● **Required work**
Could you write out the lines below exactly, beginning with the first and finishing with the one that contains "Predicted complex (target, then"?

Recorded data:
++++++++++
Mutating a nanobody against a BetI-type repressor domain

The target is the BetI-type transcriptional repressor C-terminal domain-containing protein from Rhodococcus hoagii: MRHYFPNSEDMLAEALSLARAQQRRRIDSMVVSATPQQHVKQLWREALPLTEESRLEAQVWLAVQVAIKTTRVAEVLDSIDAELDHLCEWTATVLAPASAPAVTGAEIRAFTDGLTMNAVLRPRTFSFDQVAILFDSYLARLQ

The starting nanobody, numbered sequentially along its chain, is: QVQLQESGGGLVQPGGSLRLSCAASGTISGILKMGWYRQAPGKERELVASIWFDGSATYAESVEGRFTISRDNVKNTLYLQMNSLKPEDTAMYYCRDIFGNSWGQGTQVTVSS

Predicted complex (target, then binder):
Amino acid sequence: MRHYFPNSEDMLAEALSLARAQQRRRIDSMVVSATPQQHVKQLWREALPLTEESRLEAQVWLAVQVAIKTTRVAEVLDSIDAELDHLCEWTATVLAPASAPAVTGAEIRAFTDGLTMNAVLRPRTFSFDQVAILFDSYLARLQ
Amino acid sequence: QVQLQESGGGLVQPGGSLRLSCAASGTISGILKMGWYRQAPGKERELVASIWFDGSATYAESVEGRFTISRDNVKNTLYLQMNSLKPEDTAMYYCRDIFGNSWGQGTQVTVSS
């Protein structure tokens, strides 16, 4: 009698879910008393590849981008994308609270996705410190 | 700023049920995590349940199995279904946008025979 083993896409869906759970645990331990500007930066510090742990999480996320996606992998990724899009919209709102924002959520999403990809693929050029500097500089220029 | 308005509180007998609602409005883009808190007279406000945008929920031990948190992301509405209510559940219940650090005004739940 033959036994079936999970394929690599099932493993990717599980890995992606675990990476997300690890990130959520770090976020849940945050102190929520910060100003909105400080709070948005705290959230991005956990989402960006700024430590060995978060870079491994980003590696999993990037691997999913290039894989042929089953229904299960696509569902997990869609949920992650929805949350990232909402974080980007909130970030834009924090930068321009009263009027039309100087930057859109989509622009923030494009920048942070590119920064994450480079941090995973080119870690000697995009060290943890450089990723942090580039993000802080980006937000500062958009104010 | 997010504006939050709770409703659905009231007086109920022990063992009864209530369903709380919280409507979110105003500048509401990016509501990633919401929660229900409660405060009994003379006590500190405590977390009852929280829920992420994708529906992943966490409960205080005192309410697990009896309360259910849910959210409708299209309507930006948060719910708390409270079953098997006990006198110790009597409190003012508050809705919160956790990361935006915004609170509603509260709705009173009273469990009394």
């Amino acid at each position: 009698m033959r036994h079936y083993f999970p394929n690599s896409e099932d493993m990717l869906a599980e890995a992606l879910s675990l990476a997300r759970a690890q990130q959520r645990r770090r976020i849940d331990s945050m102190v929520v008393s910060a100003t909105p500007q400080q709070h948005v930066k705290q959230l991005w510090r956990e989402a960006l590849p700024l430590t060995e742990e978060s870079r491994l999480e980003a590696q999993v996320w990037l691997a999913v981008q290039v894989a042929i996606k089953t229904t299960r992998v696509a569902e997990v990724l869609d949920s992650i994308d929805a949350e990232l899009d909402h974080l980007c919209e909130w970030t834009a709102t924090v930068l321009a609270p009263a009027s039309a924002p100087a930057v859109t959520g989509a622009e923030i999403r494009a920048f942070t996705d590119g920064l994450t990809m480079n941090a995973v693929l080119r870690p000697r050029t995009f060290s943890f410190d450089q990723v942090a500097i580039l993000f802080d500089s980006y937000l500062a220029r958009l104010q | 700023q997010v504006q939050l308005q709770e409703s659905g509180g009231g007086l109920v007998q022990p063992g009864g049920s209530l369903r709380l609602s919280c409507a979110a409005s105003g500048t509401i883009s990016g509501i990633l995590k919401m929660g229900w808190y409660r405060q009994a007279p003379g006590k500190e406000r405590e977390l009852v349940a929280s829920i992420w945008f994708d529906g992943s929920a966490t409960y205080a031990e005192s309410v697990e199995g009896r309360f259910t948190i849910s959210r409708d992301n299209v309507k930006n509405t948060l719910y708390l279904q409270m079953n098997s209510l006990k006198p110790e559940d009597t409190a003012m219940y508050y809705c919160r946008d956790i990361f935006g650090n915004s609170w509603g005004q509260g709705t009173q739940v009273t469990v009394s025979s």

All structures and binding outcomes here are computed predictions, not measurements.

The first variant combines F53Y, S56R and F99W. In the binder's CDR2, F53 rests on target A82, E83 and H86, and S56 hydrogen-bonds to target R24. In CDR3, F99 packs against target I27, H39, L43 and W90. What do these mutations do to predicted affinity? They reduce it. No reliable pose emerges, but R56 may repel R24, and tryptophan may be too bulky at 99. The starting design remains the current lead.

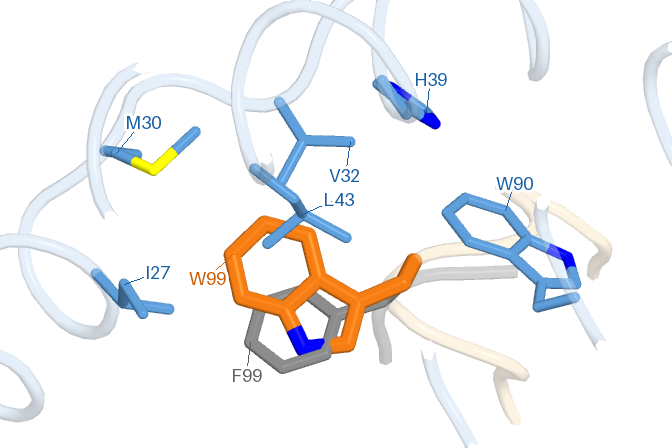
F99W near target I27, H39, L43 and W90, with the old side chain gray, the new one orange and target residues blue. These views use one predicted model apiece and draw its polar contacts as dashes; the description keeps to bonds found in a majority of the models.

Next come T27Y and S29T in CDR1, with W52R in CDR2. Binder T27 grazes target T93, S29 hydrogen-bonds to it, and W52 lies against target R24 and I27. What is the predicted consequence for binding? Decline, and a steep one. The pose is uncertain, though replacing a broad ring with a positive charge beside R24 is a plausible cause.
++++++++++
● **Reply to the task**
Mutating a nanobody against a BetI-type repressor domain

The target is the BetI-type transcriptional repressor C-terminal domain-containing protein from Rhodococcus hoagii: MRHYFPNSEDMLAEALSLARAQQRRRIDSMVVSATPQQHVKQLWREALPLTEESRLEAQVWLAVQVAIKTTRVAEVLDSIDAELDHLCEWTATVLAPASAPAVTGAEIRAFTDGLTMNAVLRPRTFSFDQVAILFDSYLARLQ

The starting nanobody, numbered sequentially along its chain, is: QVQLQESGGGLVQPGGSLRLSCAASGTISGILKMGWYRQAPGKERELVASIWFDGSATYAESVEGRFTISRDNVKNTLYLQMNSLKPEDTAMYYCRDIFGNSWGQGTQVTVSS

Predicted complex (target, then binder):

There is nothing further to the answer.